Certainly there are things beyond our control. But if we can get back to that idea of stewardship, get people to see their vested interests, then that is a hopeful thing. I believe we can give salmon a fighting chance.
If we can get back to that idea of stewardship, get people to see their vested interests, then that is a hopeful thing. I believe we can give salmon a fighting chance.
Mary Ruckelshaus is the director of the Natural Capital Project and a consulting professor at Stanford University. She has also led the Ecosystem Science Program at the National Oceanic and Atmospheric Administration’s Northwest Fisheries Science Center in Seattle. And before that, she was an assistant professor of biological sciences at Florida State University. The main focus of her recent work is developing ecological models including estimates of the flow of ecosystem services and changes in human wellbeing under different management regimes around the world.

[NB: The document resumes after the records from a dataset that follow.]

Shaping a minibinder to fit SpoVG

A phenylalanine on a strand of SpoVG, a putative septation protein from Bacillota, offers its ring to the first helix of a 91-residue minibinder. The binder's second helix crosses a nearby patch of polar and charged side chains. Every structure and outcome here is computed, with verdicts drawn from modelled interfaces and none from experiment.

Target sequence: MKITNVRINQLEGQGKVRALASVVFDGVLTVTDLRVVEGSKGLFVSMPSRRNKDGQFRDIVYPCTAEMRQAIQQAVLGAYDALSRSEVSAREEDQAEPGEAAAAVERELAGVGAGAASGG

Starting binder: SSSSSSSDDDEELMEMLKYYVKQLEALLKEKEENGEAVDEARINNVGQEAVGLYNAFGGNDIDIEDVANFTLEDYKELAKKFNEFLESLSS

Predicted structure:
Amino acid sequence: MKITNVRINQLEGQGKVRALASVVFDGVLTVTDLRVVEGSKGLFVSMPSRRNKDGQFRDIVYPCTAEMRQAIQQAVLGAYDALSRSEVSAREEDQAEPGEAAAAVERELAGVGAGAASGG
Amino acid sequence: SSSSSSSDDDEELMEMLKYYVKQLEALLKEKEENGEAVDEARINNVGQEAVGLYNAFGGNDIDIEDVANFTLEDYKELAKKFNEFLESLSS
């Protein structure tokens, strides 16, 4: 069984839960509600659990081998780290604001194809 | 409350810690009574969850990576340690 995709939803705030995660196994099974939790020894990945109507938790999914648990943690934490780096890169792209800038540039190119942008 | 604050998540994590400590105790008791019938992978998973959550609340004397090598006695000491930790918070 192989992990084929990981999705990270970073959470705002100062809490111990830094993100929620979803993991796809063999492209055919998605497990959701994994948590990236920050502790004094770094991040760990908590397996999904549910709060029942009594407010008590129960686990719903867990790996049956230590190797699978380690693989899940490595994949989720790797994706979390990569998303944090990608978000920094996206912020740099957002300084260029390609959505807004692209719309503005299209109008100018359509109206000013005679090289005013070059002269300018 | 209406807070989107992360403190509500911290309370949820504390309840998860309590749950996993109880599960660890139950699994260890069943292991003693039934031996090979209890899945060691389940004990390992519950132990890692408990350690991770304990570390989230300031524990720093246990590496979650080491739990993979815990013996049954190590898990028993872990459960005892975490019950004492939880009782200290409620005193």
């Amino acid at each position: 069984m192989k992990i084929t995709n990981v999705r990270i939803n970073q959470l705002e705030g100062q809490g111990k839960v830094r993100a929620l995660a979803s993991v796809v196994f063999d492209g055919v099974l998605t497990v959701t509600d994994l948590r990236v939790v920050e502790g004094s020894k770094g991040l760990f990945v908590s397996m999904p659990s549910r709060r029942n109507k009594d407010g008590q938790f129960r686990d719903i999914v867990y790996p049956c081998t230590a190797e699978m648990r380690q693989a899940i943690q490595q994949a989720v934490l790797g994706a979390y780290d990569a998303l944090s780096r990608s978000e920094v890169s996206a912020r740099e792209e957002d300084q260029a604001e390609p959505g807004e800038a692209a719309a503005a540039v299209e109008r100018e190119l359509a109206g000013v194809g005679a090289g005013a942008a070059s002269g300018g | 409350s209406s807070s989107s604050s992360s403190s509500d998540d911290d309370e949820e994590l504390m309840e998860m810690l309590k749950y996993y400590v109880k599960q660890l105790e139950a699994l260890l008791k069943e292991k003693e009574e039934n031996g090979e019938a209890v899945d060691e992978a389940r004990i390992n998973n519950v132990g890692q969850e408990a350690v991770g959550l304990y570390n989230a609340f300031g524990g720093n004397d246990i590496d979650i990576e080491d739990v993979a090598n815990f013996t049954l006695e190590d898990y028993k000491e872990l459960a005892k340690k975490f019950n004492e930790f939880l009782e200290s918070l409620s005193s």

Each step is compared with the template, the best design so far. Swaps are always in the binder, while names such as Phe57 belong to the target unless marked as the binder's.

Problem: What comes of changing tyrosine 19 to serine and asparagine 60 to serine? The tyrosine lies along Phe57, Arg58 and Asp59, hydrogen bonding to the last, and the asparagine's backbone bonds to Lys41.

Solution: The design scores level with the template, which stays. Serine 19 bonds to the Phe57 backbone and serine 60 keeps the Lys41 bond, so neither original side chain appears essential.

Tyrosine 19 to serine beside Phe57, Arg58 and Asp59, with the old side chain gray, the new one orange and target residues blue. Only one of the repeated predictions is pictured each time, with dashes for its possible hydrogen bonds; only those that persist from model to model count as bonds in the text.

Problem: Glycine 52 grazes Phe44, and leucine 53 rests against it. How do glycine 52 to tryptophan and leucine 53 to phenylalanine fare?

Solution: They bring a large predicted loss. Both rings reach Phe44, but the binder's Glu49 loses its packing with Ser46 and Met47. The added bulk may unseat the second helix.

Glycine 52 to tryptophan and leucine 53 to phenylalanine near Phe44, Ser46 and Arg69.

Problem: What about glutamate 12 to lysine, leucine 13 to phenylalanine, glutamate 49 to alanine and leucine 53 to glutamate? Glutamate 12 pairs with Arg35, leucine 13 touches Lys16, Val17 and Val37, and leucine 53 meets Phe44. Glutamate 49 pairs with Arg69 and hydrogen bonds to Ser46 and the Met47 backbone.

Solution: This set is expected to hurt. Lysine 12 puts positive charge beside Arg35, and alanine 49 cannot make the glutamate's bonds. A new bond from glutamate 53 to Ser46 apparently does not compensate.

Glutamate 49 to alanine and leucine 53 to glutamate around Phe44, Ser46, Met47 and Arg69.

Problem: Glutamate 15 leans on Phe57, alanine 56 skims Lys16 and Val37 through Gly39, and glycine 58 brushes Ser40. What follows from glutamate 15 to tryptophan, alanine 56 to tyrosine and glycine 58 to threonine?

Mary serves on the science council of The Nature Conservancy and is a trustee on its Washington Board. She is also a member of the U.S. Ocean Research Advisory Panel—charged with providing independent science advice to the National Ocean Council and is a past chair of the Science Advisory Board of the National Center for Ecological Analysis and Synthesis. She was Chief Scientist for the Puget Sound Partnership—a public-private institution charged with achieving recovery of the Puget Sound terrestrial, freshwater, and marine ecosystems. Ruckelshaus has a bachelor’s degree in human biology from Stanford University, a master’s degree in fisheries from the University of Washington, and a doctoral degree in botany, also from the University of Washington.